Roger Pearson looks at how changing advisers during a High Court action can delay litigation and affect the outcome of a case.

The case of Mohammed Al Fayed's fake candelabra, reported in The Lawyer, 22 July 1997, ended in defeat for Al Fayed. However the case carries important messages for the profession, says Philip Rubens, litigation partner at Finers, who acted for Emanuel Antiques in the case.

He says it has emphasised the dangers of delaying litigation and the risk of such delays turning an action sterile.

Rubens believes the case illustrates the difficulties that can be created for the profession when one side switches advisers during an action.

Al Fayed changed solicitors three times during the case, which Rubens says is highly unusual in a case of this magnitude. It has provided an important ruling on the view the courts will take of the stress factor that ongoing litigation can have on those being sued.

The action began in 1991 when Al Fayed alleged that four pairs of 9ft tall candelabra he bought from Emanuel Antiques were not made in the 19th century, but were forgeries made in Italy in the 1980s.

Mayfair practice Palmer Cowen issued a High Court writ on Al Fayed's behalf. The firm continued to act for Al Fayed for the next two to three years before he switched to Kingsley Napley. Then, in October last year Al Fayed changed advisers again, this time to DJ Freeman. Four different counsel were also used along the way.

Rubens accepts that there is nothing to prevent anyone changing advisers. But he stresses that this in itself can lead to delay and disruption for both sides.

Rubens found himself having to cover ground which had already been covered by providing information which, again, had already been provided for the solicitors previously on the record.

It was these delays, and prejudice suffered by Emanuel Antiques, which tipped the scales in the company's favour. The Court of Appeal struck out Al Fayed's claim, and leave to appeal to the House of Lords was refused – although Al Fayed can still apply direct to the Law Lords for leave to challenge the verdict of the Court of Appeal.

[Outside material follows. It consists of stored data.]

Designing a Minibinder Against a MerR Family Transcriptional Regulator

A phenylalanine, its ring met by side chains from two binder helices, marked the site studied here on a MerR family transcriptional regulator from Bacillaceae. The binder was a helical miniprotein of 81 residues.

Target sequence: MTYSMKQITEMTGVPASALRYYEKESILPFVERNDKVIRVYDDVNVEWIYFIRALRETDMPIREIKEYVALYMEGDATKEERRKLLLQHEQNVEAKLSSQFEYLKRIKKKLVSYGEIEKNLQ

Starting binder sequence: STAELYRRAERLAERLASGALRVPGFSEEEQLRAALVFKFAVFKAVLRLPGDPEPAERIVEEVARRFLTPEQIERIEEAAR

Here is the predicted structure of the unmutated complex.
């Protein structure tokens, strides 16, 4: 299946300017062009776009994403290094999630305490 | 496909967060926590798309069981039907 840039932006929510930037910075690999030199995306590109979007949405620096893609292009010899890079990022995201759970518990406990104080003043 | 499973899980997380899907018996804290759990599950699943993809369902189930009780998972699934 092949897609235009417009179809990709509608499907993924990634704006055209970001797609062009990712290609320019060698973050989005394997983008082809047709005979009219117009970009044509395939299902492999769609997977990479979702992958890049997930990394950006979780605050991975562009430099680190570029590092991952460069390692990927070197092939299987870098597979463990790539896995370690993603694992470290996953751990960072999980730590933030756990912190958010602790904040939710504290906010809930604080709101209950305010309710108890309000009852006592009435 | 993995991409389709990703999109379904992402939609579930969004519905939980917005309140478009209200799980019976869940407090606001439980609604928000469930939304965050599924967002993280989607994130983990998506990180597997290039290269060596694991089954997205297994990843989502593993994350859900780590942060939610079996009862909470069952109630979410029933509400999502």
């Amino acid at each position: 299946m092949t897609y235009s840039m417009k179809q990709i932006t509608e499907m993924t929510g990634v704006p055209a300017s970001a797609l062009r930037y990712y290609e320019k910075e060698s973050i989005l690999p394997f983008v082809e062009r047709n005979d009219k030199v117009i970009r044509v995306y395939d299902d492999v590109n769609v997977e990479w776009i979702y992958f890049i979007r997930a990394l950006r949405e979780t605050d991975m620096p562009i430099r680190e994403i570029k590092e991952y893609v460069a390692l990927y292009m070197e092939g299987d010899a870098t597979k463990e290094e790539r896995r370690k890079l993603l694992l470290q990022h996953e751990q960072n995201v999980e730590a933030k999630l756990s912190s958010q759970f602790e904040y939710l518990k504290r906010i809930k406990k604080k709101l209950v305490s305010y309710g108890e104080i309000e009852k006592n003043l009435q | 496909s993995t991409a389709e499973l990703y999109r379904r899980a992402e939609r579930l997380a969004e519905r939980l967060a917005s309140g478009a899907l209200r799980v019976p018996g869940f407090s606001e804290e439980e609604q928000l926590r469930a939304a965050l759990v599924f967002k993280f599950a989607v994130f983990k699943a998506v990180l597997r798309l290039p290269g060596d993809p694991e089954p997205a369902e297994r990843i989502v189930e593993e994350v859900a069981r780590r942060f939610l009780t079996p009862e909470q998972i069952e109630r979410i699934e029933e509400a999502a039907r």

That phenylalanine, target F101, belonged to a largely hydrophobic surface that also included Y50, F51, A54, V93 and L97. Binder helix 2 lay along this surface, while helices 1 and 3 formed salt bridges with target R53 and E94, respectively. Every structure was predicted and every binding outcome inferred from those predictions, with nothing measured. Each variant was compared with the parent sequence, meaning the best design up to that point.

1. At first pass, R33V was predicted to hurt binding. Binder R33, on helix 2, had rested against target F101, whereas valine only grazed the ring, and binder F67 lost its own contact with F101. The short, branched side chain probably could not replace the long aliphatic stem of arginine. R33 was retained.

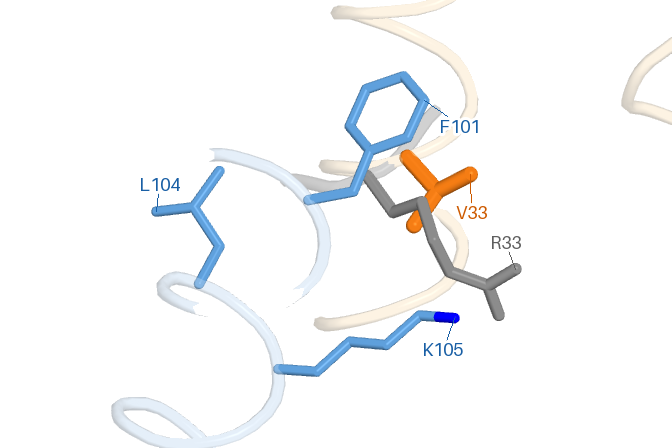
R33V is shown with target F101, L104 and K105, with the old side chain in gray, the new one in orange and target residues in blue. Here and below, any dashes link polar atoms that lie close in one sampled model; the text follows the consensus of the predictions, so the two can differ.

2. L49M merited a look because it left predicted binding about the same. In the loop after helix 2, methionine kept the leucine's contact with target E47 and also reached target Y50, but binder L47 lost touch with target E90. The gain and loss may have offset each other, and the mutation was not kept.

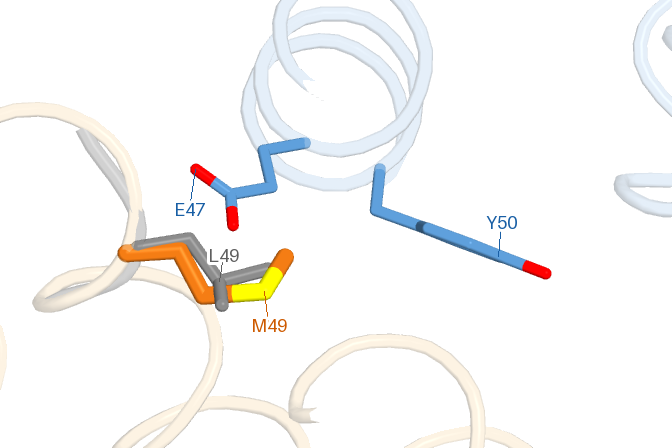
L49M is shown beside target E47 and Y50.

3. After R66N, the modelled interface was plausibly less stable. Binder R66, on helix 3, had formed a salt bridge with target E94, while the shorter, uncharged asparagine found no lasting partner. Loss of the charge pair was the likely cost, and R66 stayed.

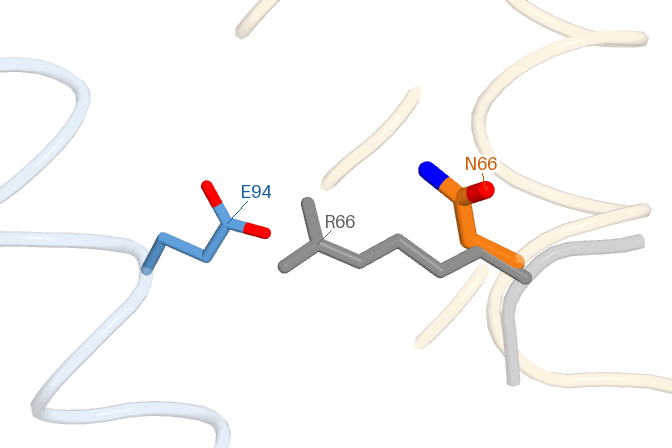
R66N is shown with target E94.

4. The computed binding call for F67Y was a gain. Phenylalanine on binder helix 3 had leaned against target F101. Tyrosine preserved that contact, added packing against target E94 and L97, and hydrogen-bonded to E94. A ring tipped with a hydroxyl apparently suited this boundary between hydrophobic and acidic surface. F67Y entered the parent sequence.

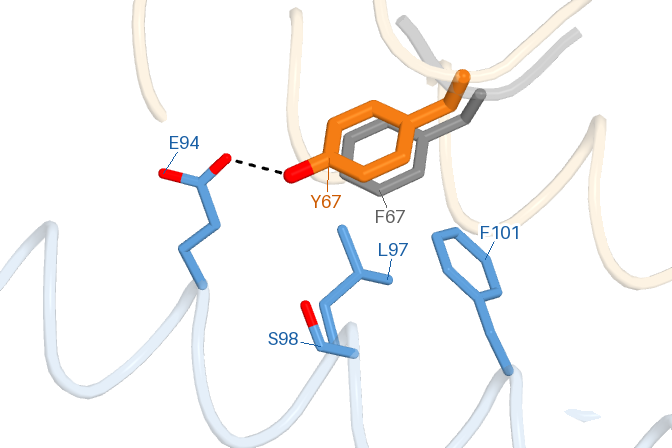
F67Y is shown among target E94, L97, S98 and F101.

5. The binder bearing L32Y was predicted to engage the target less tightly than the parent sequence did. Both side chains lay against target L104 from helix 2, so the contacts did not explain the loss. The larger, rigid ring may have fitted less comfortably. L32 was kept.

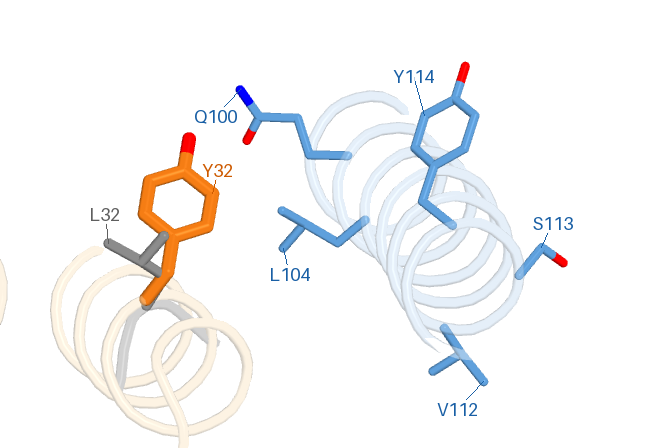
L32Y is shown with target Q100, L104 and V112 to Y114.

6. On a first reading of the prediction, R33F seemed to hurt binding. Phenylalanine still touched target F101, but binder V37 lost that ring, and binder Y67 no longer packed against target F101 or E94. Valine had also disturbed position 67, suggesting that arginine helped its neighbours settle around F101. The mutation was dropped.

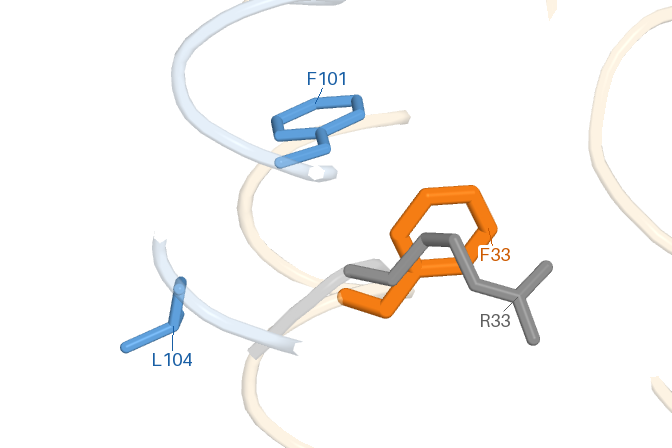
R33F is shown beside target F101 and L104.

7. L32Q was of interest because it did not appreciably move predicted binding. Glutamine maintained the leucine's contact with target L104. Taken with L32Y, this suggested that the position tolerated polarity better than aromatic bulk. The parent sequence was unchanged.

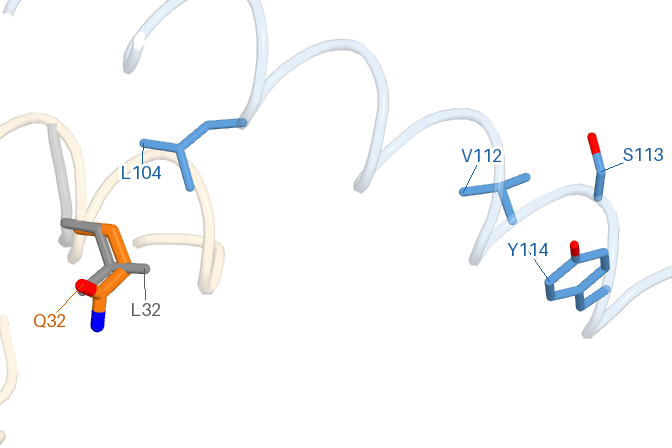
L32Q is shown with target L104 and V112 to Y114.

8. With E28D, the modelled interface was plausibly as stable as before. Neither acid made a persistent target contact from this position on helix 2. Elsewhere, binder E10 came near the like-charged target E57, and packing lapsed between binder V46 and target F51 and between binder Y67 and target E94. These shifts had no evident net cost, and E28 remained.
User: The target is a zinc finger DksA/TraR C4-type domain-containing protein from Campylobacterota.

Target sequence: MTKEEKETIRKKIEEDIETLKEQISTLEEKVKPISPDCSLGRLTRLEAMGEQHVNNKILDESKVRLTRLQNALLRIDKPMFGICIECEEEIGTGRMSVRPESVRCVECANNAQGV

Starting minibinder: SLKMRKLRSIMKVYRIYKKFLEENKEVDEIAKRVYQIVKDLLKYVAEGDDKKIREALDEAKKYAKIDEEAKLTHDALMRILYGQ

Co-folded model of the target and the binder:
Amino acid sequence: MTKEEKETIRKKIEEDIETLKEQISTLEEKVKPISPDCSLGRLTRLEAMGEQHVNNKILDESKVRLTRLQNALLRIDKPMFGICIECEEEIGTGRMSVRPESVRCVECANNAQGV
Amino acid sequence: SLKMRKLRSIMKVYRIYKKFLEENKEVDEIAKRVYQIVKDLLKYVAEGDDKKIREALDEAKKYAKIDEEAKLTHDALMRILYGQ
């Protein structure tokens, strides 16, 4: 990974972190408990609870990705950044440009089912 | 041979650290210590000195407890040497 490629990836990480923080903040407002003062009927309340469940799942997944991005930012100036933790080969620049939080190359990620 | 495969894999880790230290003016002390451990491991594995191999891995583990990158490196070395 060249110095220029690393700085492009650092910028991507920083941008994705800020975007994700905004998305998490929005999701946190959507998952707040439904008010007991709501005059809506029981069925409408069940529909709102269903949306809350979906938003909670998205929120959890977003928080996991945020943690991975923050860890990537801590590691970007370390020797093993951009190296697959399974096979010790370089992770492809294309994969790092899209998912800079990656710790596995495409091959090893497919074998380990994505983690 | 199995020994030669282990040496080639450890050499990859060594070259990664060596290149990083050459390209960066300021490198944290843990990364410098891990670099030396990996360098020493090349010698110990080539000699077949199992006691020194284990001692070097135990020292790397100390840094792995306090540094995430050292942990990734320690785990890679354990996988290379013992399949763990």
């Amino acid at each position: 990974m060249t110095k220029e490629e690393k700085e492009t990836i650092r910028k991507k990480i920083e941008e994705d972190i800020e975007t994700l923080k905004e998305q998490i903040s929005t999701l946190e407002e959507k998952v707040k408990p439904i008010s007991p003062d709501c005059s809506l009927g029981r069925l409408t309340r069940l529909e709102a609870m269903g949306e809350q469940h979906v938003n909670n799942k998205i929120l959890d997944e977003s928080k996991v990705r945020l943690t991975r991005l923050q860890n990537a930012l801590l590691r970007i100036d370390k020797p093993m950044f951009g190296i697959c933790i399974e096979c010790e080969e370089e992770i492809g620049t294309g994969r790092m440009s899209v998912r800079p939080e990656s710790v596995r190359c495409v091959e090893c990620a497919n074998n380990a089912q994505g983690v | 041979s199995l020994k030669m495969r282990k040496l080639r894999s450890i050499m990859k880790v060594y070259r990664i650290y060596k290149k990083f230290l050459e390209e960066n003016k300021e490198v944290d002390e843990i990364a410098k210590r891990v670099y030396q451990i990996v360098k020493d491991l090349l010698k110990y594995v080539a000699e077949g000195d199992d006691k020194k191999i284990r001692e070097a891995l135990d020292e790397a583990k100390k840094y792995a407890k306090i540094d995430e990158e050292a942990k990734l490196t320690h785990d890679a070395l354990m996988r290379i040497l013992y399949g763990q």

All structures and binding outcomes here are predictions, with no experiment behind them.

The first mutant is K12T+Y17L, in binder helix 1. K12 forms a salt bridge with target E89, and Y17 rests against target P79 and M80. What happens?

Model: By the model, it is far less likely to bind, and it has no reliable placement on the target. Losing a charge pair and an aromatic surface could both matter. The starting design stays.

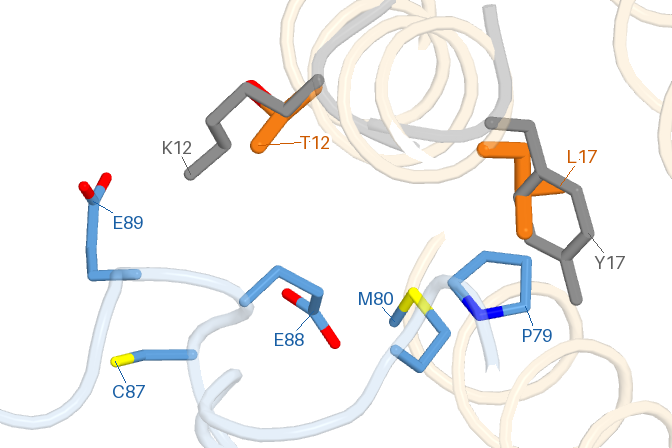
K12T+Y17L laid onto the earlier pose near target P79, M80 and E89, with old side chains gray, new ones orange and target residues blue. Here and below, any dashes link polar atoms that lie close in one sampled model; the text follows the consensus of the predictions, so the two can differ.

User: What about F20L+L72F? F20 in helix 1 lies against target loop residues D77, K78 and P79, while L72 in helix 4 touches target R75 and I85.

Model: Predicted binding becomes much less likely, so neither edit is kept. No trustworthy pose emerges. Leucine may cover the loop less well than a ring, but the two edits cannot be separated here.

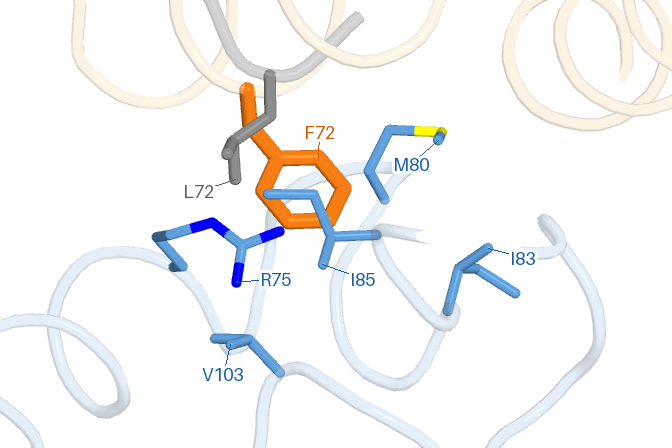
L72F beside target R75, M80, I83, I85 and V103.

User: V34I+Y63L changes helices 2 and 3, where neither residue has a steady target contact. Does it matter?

Previously, in the High Court, Mr Justice Dyson had accepted that there had been inordinate and unacceptable delays in the case but refused to strike out the claim on the basis that Emanuel Antiques had not suffered sufficient prejudice to justify such a move.

The Court of Appeal, however, disagreed. In reaching its decision, the court took into account the anxiety caused to company chief Emanuel Naghi by the prospect of the pending litigation, and it did so even though it was the company, rather than Naghi himself that was being sued.

"They decided the matter had been hanging over the defendant far too long and therefore there had been prejudice," says Rubens. "The fact they considered the anxiety caused to a director of the defendant company is in itself unusual."

Rubens sees the decision as a re-enforcement of Lord Woolf's aim to speed up the course of litigation, and as a warning to the profession to make it absolutely clear to clients that if cases are allowed to remain inactive for lengthy periods they will run the risk of strike out motions.

The danger is that if such warnings are not given, a client could have grounds to sue for negligence. An increasing number of cases are now reaching the courts in which solicitors are being sued over claims that have been struck out, he says.